También hubo momentos de innovación exitosa, incluida la asociación de Taylor Swift y Beyoncé con AMC Theaters para lanzar sus películas de conciertos, eludiendo a los intermediarios tradicionales de los estudios. “Taylor Swift: The Eras Tour” recaudó más de 260 millones de dólares en todo el mundo, lo que la convierte en la película de conciertos más taquillera de todos los tiempos. Los estudios Toho también distribuyeron por sí mismos su primera película, con “Godzilla Minus One”, que recaudó más de 114 millones de dólares en todo el mundo, incluso con un lanzamiento limitado en Estados Unidos.

Pero también hubo fracasos y decepciones, y algunos de los géneros probados, como las películas de superhéroes, demostraron que ya no eran los pilares de apoyo a la industria que alguna vez fueron. El entretenimiento en streaming sigue siendo un competidor formidable por los ojos y los dólares a medida que todo el mundo sigue recuperándose de la pandemia. En 2024, los propietarios de cines y los estudios también tienen que lidiar con una cartera de películas modificada y algo agotada tras el paro laboral causado por las huelgas de guionistas y actores de Hollywood.

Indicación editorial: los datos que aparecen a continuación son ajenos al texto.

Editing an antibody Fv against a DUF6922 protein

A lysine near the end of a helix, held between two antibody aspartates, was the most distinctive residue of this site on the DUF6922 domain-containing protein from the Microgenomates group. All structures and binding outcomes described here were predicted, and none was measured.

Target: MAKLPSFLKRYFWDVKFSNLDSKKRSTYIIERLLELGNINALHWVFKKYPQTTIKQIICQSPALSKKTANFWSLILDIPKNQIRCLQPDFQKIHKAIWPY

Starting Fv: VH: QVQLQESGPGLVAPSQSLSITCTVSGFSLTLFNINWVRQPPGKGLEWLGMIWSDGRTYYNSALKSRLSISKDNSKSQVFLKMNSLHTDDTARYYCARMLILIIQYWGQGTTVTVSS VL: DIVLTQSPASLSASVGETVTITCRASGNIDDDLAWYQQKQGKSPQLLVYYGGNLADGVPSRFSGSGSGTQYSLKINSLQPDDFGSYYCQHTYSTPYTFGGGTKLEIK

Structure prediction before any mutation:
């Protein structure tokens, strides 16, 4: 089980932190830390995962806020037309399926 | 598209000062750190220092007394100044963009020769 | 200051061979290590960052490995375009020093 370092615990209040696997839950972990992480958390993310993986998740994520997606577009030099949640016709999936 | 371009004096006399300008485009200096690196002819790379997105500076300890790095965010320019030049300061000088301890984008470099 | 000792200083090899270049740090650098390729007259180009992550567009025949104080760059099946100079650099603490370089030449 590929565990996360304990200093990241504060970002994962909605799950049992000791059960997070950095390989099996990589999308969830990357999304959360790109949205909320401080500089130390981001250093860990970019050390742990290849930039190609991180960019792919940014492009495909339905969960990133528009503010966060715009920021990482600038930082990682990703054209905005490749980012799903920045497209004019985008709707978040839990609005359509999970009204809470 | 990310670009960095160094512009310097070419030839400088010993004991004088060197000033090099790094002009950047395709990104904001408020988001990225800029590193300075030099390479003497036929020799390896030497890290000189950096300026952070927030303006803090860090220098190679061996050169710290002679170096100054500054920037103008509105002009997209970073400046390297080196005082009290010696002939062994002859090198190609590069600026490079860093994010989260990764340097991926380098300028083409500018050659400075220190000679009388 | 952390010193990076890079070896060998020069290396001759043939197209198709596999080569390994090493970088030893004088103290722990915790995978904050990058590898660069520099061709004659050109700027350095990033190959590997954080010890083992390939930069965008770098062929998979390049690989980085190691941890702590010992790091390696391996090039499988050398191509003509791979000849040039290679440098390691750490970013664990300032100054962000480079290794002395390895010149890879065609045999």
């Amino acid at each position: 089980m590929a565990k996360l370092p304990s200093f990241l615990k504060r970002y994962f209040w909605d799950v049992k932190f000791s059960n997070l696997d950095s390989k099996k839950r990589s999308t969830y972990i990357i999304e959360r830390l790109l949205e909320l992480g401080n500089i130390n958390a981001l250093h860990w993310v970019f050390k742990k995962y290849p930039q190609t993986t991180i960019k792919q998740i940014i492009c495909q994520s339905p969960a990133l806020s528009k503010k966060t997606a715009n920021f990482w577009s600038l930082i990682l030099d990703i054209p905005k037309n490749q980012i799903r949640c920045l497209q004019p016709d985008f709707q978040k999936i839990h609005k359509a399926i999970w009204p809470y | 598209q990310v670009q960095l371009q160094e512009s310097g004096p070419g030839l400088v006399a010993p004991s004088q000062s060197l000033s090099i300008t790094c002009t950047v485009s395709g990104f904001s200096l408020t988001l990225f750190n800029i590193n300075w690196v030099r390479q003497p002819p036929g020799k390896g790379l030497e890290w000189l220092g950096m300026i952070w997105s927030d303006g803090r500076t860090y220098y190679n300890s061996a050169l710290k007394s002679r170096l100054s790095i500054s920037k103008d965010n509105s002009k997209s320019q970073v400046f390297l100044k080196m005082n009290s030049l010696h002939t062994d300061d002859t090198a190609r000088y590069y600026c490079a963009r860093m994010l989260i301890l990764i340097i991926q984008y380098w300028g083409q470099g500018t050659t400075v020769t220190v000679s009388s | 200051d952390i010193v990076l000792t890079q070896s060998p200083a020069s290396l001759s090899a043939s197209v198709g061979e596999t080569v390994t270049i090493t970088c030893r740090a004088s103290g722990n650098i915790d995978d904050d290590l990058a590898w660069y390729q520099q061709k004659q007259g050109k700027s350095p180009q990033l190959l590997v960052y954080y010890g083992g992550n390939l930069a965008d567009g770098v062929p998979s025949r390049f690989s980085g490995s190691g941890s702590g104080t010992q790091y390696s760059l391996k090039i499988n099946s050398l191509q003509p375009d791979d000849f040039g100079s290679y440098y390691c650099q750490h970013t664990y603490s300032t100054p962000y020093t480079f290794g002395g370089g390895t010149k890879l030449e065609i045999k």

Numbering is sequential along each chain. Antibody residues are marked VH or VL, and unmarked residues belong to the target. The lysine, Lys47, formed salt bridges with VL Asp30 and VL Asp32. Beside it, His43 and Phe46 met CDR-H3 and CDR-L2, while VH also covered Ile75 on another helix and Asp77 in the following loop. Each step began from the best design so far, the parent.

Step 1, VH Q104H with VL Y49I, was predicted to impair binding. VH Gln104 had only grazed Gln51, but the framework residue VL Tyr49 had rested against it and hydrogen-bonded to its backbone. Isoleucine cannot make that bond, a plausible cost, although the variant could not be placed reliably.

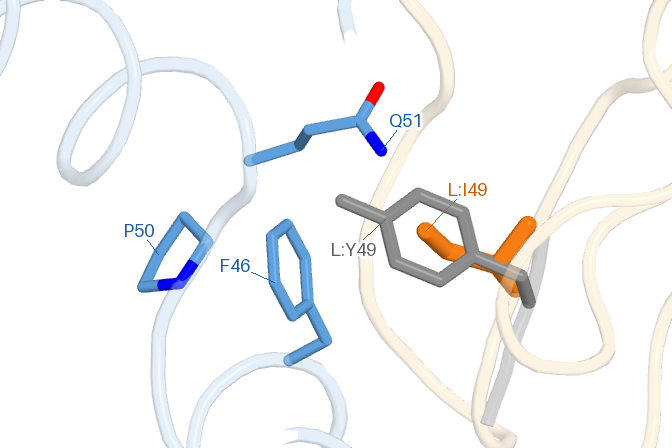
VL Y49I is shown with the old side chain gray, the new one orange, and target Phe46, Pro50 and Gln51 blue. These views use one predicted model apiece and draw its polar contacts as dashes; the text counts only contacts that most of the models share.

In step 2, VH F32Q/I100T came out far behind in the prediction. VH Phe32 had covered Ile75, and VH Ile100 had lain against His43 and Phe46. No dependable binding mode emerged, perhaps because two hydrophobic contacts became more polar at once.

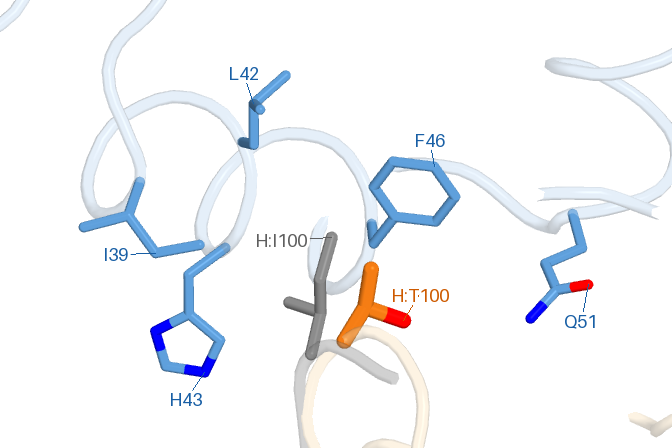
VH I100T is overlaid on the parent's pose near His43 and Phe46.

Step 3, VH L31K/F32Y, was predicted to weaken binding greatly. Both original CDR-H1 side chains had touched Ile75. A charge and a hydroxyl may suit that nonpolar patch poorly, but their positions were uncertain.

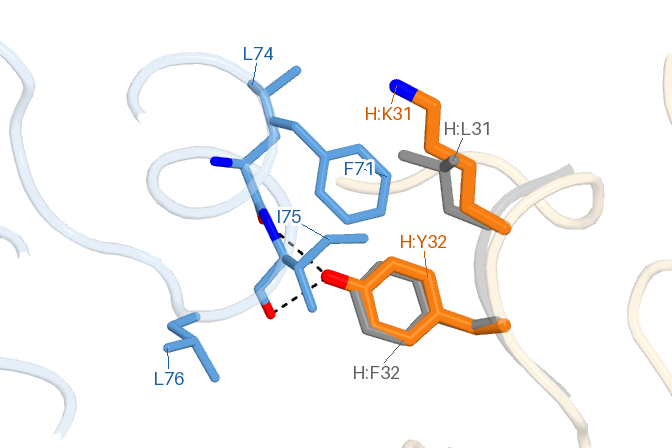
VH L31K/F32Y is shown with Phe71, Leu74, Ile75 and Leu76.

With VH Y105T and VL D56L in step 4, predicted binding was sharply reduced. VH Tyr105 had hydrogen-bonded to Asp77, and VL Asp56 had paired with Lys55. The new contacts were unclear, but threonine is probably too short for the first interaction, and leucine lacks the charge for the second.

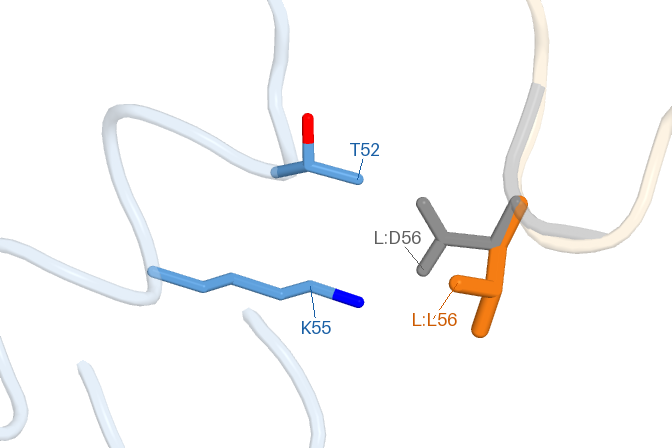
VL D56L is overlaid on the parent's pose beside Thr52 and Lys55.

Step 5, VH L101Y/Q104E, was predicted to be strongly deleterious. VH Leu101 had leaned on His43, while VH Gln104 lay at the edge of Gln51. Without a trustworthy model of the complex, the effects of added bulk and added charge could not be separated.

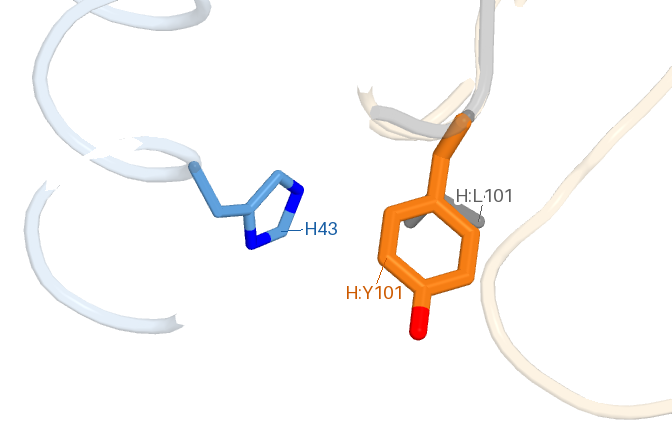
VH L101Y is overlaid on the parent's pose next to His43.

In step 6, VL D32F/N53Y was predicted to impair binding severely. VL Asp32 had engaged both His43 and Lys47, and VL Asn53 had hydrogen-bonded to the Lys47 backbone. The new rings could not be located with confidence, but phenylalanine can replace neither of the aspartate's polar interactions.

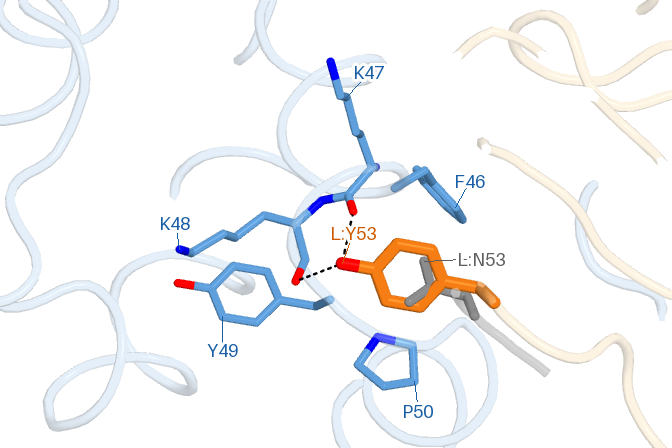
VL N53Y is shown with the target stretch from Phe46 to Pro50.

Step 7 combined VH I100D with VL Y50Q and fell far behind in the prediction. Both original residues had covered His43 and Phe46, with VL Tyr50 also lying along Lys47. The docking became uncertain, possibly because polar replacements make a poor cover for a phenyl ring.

Pero O’Leary dijo que se está llevando a cabo una “gran reimaginación”.

“Los puntos de inflexión como estos son momentos de oportunidad”, agregó. “Y este último año me ha demostrado que el futuro de esta industria, de hecho, el estado de esta industria, no tiene límites”.

Charles Rivkin, presidente y director ejecutivo de la Asociación Cinematográfica, habló sobre la importancia de las producciones cinematográficas en Estados Unidos, que según él “refuerzan a las comunidades” y representan 2,74 millones de empleos estadounidenses. También hizo un apasionado llamado a combatir la piratería, que dijo que cuesta a los cines más de 1.000 millones de dólares en taquilla, y espera trabajar con los líderes del Congreso para aprobar una legislación de “bloqueo de sitios”.

Rivkin terminó su discurso citando al ganador del premio al mejor largometraje documental y periodista de The Associated Press Mstyslav Chernov en los Oscar a principios de este año, quien dijo que “el cine forma recuerdos y los recuerdos forman historia” mientras aceptaba la estatuilla por “20 Days in Mariupol” (“20 días en Mariúpol”).

Las palabras de Chernov, dijo Rivkin, “nos recordaron el poder y el impacto de lo que hacemos”.